Personal information
- Nationality: British (Scottish)
- Born: 30 December 1992 (age 33) Scotland

Sport
- Sport: Lawn & indoor bowls
- Club: Dumbarton BC

Medal record
Representing Scotland
World Outdoor Championships
| Bronze medal – third place | 2023 Gold Coast | pairs |
European Bowls Championships
| Bronze medal – third place | 2017 Jersey | mixed fours |
| Bronze medal – third place | 2017 Jersey | team |
| Silver medal – second place | 2022 Ayr | singles |
| Bronze medal – third place | 2022 Ayr | pairs |
| Silver medal – second place | 2024 Ayr | triples |
| Silver medal – second place | 2024 Ayr | fours |

= Emma McIntyre =

Scottish lawn bowler

Emma McIntyre (born 30 December 1992) is a Scottish international lawn and indoor bowler.

== Bowls career ==
McIntyre, who bowls for Dumbarton BC came to prominence after winning the women's national under 25 indoor title and winning the 2018 IIBC Championships mixed doubles title with Stewart Anderson.
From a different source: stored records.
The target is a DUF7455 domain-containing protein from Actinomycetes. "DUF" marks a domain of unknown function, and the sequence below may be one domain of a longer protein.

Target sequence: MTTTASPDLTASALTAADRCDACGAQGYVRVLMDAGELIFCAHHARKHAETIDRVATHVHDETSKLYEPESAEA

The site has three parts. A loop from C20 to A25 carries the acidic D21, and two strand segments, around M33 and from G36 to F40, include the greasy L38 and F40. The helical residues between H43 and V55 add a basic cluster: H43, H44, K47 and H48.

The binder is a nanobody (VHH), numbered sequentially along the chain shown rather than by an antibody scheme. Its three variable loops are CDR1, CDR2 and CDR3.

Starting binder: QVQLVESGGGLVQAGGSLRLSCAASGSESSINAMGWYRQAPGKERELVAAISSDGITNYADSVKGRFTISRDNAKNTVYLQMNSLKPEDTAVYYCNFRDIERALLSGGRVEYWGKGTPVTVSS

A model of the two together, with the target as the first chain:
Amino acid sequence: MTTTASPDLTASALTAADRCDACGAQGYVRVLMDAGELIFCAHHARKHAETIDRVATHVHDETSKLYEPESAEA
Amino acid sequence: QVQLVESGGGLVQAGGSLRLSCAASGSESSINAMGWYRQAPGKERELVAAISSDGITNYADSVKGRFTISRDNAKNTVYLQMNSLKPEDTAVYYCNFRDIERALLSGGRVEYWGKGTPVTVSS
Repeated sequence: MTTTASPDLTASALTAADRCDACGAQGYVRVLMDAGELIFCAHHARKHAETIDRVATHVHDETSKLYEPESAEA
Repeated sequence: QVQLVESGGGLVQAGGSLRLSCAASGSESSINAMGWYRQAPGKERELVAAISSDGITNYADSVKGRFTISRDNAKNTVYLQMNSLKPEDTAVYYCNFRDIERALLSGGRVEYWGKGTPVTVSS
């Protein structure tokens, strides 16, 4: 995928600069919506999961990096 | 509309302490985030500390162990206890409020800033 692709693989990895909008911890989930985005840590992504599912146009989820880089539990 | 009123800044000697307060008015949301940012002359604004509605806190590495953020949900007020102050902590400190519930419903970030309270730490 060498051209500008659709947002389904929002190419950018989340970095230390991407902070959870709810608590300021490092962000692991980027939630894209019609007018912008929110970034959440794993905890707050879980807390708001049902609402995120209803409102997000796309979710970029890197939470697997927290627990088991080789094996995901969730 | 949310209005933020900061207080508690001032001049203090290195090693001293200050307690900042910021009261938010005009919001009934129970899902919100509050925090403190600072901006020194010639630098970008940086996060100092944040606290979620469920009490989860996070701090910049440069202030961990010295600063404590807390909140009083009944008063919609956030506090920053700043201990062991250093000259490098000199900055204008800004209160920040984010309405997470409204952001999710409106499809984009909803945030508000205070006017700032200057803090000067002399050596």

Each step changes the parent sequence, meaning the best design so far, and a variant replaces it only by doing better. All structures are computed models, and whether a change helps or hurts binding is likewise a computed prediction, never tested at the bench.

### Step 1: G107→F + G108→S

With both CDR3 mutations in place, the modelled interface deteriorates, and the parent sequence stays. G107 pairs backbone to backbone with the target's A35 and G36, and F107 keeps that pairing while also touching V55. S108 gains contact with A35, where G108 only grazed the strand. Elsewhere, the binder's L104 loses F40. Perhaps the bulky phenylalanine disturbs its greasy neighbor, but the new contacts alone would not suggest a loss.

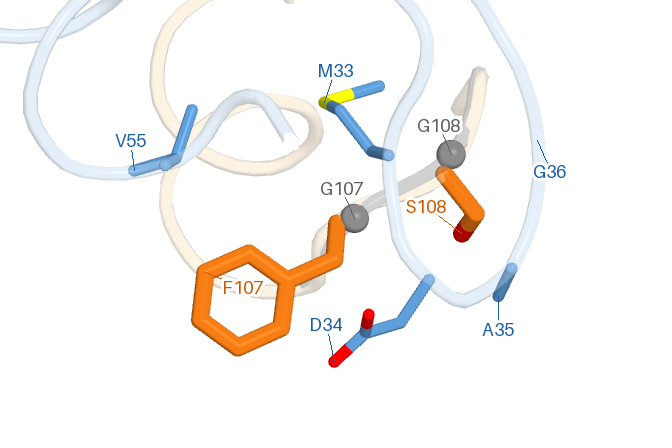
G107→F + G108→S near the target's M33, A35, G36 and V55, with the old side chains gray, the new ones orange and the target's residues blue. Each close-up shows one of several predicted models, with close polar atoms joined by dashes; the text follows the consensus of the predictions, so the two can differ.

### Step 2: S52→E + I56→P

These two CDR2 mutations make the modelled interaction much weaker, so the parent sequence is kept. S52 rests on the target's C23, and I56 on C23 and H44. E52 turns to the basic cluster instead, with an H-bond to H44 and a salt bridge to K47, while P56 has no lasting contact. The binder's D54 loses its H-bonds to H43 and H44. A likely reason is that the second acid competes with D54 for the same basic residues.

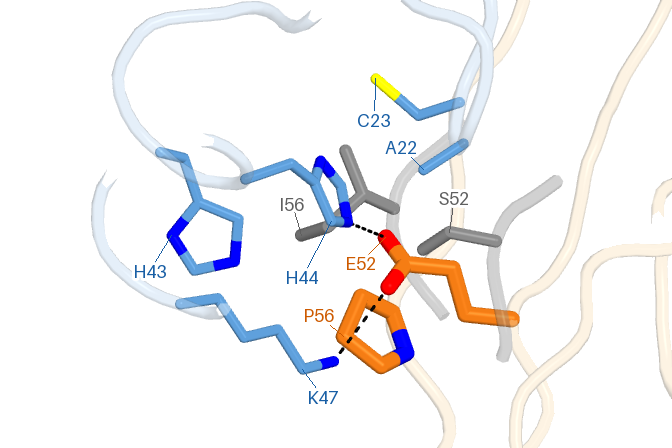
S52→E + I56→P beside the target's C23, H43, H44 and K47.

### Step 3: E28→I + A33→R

She has four medals at the 2017 and 2022 European Bowls Championships, which included a silver medal in the singles, where she lost out in the final to Stef Branfield.

Her performances at the European Championships led to her being selected by the national team, to represent them at the sport's blue riband event, the 2023 World Bowls Championship. She participated in the women's singles and the women's pairs events. In the pairs partnering Claire Anderson she won a bronze medal, losing to Malaysia in the semi final.

McIntyre won double silver in the triples and fours at the 2024 European Bowls Championships.